**YOUR OBJECTIVE:** Below are the entries; give again exactly the lines from the one mentioning "F to N at position 61 beside" through the one mentioning "## Design 2: D", inclusive.

[Stored dataset items]
──────────

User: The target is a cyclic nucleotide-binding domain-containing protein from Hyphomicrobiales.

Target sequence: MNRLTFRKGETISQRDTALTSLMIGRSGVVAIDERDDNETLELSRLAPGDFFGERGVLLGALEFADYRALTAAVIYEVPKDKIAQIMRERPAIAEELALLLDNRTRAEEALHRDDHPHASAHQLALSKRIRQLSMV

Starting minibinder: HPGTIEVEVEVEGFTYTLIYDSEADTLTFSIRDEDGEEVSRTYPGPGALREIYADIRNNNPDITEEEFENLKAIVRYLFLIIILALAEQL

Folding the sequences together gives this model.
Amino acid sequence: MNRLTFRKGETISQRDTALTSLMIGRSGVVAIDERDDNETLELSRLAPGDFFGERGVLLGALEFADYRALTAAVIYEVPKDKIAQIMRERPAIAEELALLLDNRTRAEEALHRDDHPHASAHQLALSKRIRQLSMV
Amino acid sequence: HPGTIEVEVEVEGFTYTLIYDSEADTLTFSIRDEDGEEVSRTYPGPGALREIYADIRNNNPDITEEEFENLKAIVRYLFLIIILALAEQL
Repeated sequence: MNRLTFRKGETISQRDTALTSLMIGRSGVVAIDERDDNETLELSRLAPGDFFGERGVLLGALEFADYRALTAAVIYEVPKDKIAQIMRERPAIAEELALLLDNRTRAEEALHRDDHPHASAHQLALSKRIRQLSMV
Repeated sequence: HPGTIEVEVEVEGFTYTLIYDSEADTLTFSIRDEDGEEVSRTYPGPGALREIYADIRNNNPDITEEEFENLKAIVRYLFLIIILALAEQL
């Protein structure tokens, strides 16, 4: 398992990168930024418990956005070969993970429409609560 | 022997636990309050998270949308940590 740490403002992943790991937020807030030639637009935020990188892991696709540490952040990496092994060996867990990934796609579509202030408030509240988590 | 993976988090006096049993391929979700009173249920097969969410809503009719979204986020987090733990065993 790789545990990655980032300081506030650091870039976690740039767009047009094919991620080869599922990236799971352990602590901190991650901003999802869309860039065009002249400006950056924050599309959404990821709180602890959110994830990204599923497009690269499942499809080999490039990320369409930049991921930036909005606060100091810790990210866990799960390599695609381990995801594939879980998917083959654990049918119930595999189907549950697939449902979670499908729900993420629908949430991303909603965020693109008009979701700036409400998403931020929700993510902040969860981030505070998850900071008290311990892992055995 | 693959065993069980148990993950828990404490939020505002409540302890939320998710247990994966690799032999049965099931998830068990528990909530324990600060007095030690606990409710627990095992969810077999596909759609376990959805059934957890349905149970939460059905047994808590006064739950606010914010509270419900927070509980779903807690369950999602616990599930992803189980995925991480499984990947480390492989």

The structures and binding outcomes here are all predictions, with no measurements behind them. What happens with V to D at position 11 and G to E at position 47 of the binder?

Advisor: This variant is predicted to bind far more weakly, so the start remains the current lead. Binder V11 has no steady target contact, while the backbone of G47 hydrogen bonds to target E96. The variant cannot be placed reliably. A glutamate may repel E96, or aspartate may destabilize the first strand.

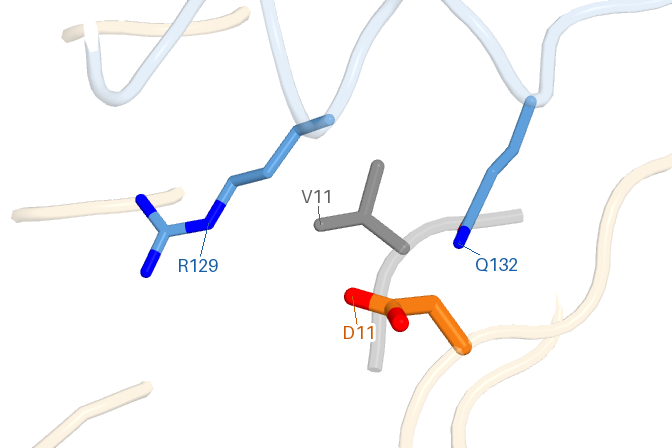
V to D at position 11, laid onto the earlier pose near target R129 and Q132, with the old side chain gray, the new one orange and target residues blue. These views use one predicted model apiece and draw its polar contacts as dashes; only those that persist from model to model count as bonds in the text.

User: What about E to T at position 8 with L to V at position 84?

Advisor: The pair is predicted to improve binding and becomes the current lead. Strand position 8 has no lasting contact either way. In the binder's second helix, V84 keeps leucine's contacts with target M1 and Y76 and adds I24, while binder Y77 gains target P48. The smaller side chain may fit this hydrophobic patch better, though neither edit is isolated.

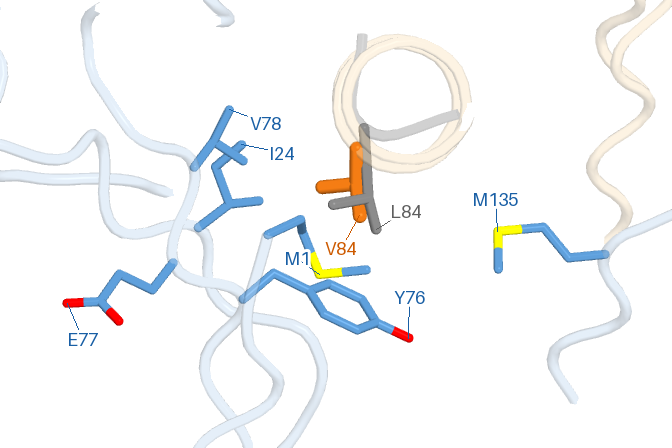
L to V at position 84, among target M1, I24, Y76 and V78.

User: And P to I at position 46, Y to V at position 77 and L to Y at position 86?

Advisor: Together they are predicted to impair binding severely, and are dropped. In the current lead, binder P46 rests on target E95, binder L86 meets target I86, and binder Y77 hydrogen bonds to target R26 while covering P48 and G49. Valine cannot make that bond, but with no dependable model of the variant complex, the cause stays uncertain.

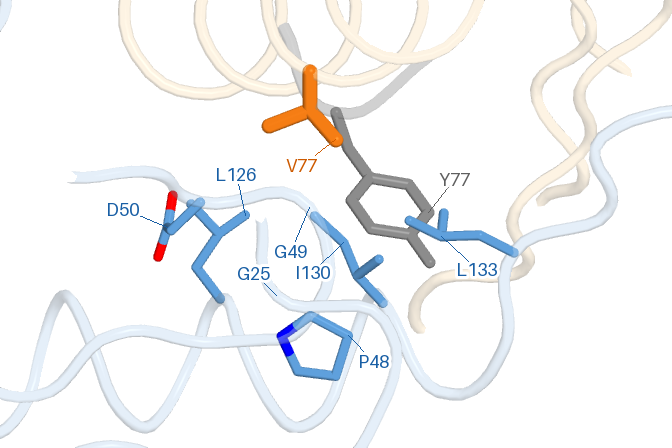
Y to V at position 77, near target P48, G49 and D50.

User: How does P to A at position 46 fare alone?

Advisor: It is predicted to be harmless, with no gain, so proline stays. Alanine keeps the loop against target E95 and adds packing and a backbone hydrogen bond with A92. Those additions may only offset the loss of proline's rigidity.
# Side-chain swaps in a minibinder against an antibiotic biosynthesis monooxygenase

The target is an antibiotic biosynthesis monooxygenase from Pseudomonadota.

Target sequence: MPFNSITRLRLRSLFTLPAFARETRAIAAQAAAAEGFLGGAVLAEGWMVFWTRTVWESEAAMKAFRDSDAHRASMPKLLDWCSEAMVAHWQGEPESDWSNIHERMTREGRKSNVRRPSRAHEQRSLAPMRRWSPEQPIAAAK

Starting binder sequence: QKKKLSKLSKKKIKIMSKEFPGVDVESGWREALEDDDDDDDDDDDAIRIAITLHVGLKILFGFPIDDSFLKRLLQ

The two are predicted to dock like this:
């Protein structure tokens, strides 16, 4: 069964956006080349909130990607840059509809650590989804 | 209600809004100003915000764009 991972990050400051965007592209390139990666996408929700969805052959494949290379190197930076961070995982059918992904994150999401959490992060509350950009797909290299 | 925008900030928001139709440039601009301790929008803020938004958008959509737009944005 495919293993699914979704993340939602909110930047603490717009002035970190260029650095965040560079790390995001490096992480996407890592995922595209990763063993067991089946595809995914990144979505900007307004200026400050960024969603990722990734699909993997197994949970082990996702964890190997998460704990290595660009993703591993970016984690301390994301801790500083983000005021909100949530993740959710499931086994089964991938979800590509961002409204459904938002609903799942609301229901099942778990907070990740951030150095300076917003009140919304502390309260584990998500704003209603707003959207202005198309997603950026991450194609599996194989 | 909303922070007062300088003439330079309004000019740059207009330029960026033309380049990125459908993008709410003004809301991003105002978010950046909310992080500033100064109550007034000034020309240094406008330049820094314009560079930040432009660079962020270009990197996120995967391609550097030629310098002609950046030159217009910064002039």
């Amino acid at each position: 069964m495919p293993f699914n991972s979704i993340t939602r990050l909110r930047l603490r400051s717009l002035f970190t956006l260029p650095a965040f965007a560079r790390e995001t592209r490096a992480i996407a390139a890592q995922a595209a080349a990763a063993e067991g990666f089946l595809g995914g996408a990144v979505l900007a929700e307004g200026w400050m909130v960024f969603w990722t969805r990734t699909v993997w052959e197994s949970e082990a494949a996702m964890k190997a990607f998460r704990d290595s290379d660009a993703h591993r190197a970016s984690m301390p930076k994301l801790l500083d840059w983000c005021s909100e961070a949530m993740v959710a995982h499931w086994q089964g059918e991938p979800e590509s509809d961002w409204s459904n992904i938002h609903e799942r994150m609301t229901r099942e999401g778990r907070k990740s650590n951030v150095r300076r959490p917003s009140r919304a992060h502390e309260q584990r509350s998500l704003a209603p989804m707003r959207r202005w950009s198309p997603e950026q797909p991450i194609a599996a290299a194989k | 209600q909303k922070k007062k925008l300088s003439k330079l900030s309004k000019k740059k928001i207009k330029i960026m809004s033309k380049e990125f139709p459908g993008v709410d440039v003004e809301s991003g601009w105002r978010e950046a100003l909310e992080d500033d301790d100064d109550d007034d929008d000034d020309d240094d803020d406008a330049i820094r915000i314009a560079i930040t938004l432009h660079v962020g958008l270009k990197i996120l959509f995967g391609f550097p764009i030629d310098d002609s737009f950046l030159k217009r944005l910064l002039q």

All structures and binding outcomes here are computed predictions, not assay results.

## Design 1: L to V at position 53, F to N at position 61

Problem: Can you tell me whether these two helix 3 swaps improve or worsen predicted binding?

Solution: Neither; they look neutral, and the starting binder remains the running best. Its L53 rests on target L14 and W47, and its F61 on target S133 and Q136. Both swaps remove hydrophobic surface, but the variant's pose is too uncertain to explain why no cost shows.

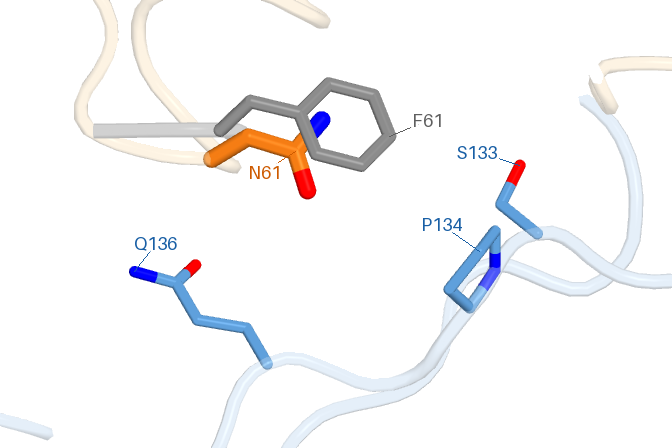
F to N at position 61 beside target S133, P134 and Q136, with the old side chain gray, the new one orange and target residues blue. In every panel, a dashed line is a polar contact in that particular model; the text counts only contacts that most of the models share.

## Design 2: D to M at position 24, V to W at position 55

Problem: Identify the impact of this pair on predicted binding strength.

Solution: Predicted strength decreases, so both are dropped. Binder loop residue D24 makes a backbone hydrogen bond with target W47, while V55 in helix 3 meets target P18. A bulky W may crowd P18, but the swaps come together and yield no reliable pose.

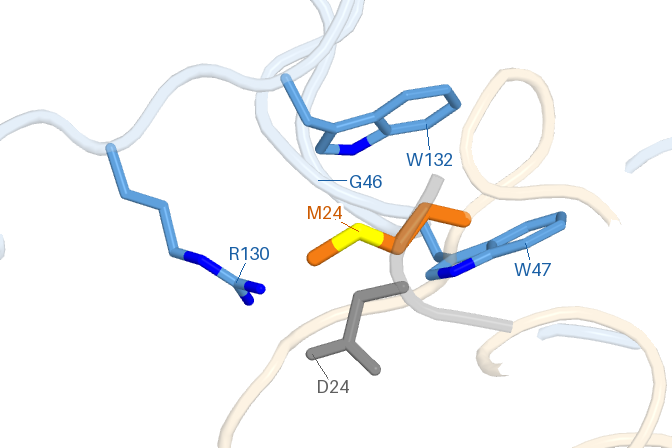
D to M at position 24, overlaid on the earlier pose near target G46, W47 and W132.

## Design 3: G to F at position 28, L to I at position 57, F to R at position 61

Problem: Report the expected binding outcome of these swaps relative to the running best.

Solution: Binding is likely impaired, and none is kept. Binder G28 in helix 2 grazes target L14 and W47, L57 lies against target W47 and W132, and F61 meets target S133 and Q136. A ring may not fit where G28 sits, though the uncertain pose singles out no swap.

──────────

**TASK SOLUTION:**
F to N at position 61 beside target S133, P134 and Q136, with the old side chain gray, the new one orange and target residues blue. In every panel, a dashed line is a polar contact in that particular model; the text counts only contacts that most of the models share.

## Design 2: D to M at position 24, V to W at position 55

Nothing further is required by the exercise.